• _TASK INPUTS_
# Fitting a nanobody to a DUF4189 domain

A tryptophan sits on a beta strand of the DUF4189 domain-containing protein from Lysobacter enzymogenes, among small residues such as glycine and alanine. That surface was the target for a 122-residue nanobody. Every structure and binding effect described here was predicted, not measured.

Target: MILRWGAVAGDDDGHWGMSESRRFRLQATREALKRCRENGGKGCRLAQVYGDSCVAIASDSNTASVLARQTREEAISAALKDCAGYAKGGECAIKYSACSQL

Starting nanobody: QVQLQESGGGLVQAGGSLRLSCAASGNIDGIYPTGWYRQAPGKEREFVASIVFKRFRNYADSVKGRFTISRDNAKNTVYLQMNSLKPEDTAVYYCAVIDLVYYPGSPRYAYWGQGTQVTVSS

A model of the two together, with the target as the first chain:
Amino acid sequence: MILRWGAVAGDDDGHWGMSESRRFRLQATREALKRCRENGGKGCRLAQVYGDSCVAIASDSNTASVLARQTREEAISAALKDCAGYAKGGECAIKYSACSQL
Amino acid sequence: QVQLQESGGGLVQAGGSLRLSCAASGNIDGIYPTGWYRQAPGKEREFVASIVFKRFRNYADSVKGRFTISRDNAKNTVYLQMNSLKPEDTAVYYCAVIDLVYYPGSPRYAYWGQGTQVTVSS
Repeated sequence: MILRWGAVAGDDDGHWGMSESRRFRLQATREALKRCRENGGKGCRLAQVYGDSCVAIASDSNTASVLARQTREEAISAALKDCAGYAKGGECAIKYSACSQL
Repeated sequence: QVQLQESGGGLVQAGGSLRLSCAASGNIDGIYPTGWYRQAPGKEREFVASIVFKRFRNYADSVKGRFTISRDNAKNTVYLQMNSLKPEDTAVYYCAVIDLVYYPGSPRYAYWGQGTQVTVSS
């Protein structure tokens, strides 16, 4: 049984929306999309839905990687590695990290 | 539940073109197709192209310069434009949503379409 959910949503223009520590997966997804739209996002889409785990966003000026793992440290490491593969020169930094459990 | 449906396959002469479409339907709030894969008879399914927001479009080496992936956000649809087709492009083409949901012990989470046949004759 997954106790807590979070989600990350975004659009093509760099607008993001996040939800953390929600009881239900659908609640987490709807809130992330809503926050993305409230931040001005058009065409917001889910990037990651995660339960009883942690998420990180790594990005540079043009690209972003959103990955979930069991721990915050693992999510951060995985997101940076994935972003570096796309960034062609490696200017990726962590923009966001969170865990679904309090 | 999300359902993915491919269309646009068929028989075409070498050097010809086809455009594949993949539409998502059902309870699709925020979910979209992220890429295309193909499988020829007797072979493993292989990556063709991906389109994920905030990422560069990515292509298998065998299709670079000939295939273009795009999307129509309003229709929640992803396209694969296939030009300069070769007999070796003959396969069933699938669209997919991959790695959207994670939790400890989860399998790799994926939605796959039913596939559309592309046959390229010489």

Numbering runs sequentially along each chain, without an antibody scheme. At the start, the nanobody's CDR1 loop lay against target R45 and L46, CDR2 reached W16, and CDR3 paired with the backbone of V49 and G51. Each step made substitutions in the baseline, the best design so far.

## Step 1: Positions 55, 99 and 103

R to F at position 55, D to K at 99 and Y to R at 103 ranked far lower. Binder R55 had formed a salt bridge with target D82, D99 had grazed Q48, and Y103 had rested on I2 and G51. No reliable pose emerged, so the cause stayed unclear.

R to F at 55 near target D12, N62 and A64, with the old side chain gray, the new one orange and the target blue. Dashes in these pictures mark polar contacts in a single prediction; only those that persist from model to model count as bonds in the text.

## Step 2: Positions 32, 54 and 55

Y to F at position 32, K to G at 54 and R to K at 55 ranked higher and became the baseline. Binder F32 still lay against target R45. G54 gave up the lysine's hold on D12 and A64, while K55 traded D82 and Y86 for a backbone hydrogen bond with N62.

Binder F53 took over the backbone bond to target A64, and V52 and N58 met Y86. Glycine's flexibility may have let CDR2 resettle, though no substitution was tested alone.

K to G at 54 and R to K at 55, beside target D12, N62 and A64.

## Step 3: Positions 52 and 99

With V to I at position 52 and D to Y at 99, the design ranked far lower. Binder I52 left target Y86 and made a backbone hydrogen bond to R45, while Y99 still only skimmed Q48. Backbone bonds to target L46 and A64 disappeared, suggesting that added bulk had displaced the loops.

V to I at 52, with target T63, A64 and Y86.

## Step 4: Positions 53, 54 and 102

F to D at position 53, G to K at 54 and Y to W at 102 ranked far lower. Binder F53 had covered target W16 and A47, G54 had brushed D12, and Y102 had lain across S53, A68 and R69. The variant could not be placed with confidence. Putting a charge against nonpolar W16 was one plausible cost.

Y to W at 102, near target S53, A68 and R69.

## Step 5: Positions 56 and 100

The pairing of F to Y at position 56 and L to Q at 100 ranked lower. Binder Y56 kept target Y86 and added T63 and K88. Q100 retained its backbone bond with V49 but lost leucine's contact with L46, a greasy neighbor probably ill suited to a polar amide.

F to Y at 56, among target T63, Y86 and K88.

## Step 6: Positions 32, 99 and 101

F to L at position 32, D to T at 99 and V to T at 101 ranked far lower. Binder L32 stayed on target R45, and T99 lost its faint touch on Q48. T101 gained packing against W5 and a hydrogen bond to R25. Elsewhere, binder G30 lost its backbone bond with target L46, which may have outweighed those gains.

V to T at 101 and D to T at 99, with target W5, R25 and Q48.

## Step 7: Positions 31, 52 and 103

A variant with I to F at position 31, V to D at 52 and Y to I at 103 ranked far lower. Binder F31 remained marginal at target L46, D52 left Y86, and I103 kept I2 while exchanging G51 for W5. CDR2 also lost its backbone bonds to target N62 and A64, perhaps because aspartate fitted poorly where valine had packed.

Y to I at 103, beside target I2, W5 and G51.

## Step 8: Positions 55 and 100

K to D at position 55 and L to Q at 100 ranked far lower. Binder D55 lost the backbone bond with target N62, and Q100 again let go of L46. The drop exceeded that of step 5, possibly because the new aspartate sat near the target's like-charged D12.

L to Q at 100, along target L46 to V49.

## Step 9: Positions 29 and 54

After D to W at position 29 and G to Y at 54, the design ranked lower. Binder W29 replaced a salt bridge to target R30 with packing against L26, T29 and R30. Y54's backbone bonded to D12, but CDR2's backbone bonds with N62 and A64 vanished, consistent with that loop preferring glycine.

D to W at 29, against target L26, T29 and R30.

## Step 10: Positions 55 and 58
* * *
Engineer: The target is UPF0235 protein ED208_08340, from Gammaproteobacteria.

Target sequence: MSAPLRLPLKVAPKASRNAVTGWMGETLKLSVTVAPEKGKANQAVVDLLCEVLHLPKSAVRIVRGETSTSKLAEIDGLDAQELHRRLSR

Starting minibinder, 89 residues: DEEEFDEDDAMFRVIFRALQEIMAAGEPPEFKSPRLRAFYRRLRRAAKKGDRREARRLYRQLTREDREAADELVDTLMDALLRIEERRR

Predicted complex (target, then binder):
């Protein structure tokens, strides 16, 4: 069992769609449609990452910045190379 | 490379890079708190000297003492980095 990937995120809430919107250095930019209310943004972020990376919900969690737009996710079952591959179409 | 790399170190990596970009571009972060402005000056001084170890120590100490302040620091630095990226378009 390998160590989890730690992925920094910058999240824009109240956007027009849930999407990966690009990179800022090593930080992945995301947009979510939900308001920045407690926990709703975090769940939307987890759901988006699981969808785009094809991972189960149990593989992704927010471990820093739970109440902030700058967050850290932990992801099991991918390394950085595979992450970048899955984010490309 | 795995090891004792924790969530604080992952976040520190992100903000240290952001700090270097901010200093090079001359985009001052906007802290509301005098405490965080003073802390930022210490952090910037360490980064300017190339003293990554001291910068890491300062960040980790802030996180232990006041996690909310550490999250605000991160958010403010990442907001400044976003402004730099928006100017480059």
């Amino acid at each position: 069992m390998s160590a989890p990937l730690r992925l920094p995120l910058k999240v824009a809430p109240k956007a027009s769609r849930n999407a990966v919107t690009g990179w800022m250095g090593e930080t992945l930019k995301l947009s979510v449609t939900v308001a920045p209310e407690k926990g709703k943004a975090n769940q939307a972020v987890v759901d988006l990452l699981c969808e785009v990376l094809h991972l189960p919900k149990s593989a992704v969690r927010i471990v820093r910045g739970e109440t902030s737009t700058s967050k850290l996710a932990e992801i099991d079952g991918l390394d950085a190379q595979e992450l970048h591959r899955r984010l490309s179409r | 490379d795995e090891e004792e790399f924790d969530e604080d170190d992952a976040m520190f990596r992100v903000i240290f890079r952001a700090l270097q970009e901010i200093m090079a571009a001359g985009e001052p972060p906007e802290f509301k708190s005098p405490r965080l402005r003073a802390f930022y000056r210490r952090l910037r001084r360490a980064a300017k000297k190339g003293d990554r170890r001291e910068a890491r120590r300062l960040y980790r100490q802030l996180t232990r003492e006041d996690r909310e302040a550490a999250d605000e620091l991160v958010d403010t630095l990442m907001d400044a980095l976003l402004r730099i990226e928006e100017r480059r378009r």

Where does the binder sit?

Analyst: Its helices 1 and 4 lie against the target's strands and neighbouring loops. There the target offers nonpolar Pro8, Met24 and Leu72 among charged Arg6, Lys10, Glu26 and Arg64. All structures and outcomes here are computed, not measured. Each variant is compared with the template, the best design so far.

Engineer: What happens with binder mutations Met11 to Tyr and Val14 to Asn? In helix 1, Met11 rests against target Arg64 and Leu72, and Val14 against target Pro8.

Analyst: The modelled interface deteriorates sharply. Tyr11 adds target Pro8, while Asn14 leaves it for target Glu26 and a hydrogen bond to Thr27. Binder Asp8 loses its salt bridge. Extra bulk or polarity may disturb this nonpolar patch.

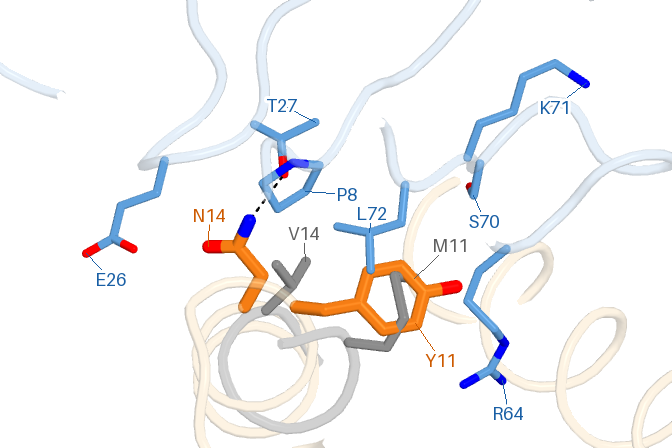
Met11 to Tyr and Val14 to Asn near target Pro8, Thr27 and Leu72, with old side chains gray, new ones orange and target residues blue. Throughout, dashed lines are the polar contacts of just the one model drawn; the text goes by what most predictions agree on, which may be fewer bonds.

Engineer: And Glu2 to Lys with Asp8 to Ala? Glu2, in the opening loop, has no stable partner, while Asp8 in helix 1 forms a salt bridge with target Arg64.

• _PROBLEM STATEMENT_
From the entries above, extract only the lines running from the one containing "Binder F53 took" through the one containing "## Step 4: Positions 53, 54 and 102", inclusive.

• _ANSWER AREA_
Binder F53 took over the backbone bond to target A64, and V52 and N58 met Y86. Glycine's flexibility may have let CDR2 resettle, though no substitution was tested alone.

K to G at 54 and R to K at 55, beside target D12, N62 and A64.

## Step 3: Positions 52 and 99

With V to I at position 52 and D to Y at 99, the design ranked far lower. Binder I52 left target Y86 and made a backbone hydrogen bond to R45, while Y99 still only skimmed Q48. Backbone bonds to target L46 and A64 disappeared, suggesting that added bulk had displaced the loops.

V to I at 52, with target T63, A64 and Y86.

## Step 4: Positions 53, 54 and 102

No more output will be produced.